The long-term goals of this project are to better understand the pathogenicity of HTLV-1 in order to develop more effective therapeutic therapies. The short term objectives of this proposal are to demonstrate that the viral genes Tax and HBZ are critical for divergent HTLV-1C replication and immune escape in vivo. The inability of the host immune defenses to efficiently eliminate HTLV-1C Tax and HBZ expressing cells results in higher proviral loads and inflammation. This project will investigate viral events associated with inflammation and lung disease. This research proposal is significant because infection with HTLV-1 is associated with fatal diseases; there are no curative treatments, few treatment options and a very poor overall 4-year survival rate. In addition, sexually transmitted diseases like HTLV-1 can spread beyond isolated populations and increase the risks of HTLV-1C spreading worldwide. The research conducted will for the first time shed light on HTLV-1C infection and replication in vivo using a rabbit model. HTLV-1C infection in central Australia exceeds 40% among indigenous adults living in remote areas, and as much as 30% of these individuals have diseases attributed to HTLV-1 infection.
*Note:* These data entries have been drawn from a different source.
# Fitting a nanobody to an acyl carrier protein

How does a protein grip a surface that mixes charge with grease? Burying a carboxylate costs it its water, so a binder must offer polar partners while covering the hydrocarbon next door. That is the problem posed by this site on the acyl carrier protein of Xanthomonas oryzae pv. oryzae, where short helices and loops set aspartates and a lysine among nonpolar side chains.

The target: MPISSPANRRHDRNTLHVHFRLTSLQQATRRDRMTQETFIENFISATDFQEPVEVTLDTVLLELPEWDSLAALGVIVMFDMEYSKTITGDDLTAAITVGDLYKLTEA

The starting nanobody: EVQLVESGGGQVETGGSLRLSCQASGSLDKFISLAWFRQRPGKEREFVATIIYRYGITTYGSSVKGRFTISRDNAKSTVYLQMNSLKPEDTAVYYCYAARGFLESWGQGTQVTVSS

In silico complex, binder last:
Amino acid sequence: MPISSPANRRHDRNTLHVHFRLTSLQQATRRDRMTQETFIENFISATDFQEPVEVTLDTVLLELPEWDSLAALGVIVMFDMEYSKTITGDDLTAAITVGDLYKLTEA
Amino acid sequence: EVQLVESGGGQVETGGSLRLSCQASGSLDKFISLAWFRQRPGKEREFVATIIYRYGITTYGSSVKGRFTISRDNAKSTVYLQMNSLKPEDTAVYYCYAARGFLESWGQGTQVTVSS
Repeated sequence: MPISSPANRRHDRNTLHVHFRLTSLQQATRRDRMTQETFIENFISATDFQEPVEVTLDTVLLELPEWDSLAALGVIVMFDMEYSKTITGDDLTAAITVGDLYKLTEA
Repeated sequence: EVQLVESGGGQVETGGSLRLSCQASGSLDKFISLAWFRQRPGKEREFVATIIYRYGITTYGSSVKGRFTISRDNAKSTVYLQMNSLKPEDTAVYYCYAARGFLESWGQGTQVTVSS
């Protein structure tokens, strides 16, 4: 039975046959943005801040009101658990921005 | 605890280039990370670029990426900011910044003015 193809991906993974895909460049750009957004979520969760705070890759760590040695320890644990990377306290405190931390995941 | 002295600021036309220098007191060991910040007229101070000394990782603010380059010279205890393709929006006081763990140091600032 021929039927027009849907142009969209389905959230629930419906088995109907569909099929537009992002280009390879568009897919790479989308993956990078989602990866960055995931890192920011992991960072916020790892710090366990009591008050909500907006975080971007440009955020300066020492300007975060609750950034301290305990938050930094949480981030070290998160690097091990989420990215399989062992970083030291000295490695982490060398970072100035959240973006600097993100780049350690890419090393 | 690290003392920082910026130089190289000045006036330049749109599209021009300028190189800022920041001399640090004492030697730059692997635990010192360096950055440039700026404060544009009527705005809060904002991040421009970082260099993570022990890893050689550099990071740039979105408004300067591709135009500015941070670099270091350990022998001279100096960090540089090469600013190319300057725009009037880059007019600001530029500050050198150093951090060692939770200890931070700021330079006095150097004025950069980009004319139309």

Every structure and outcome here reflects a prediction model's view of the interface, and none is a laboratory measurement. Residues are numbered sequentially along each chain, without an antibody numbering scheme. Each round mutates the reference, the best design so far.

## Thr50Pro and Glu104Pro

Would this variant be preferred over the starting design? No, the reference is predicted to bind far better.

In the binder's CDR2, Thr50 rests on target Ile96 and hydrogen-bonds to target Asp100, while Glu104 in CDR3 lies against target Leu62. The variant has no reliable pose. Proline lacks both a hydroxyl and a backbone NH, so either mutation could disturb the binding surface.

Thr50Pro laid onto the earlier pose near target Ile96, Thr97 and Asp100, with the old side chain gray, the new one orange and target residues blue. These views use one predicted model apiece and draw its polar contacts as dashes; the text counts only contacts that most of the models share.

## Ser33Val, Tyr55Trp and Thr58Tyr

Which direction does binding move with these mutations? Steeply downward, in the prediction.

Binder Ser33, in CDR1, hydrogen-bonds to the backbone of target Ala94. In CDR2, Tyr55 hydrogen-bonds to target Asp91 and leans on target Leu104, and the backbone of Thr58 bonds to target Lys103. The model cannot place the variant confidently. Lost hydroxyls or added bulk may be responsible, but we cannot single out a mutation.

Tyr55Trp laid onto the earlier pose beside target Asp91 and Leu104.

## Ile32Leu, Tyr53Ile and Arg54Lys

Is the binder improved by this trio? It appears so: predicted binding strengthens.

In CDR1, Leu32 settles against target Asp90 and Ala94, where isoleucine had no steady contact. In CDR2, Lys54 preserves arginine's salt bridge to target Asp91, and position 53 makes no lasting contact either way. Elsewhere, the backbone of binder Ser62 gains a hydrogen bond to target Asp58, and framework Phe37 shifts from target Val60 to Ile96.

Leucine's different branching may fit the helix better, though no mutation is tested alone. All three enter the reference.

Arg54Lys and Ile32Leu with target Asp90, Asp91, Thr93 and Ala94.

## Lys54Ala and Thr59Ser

This project will have a positive health impact by providing a better understanding of HTLV-1C biology and pathogenesis and aid in the future development of therapeutics to prevent HTLV-1-associated diseases. This project is innovative in that it will use the first and only HTLV-1C infectious molecular clone developed in my laboratory to study in vivo HTLV-1C virus infectivity and replication. None of these experiments have been done before due to the lack of an HTLV-1C molecular clone. Sequence analyses have revealed that both Tax and HBZ immunodominant epitopes are mutated in all HTLV-1C sequences published to date. In turn, we believe that this will prevent host immune clearance of infected cells leading to a higher proviral load and increased inflammation. Understanding the molecular mechanisms involved may offer new therapeutic targets for the treatment of HTLV-1 diseases.

该项目的长期目标是更好地了解HTLV-1的致病性，以开发更有效的治疗疗法。该提案的短期目标是证明病毒基因税和HBZ对于在体内发散的HTLV-1C复制和免疫逃生至关重要。宿主免疫防御能力有效消除HTLV-1C税和表达细胞的HBZ导致较高的病毒载荷和炎症。该项目将研究与炎症和肺部疾病有关的病毒事件。该研究提案很重要，因为HTLV-1的感染与致命疾病有关。没有治疗性治疗，几乎没有治疗选择和总体4年生存率的差。此外，诸如HTLV-1之类的性传播疾病可以扩散到孤立的种群之外，并增加全球HTLV-1C传播的风险。进行的研究将首次使用兔子模型在体内对HTLV-1C感染和复制进行启示。居住在偏远地区的土著成年人中，澳大利亚中部的HTLV-1C感染超过40％，其中多达30％的人患有归因于HTLV-1感染的疾病。该项目将通过更好地了解HTLV-1C生物学和发病机理，并有助于预防HTLV-1相关疾病的未来发展，从而产生积极的健康影响。该项目具有创新性，因为它将使用我的实验室中开发的第一个也是唯一的HTLV-1C传染性分子克隆来研究体内HTLV-1C病毒感染和复制。由于缺乏HTLV-1C分子克隆，这些实验均未进行。序列分析表明，迄今为止所有发布的HTLV-1C序列中都均在所有HTLV-1C序列中突变税和HBZ免疫主导表位。反过来，我们认为这将防止宿主对感染细胞的免疫清除，导致前病毒负荷和炎症增加。了解所涉及的分子机制可能会为治疗HTLV-1疾病的治疗提供新的治疗靶点。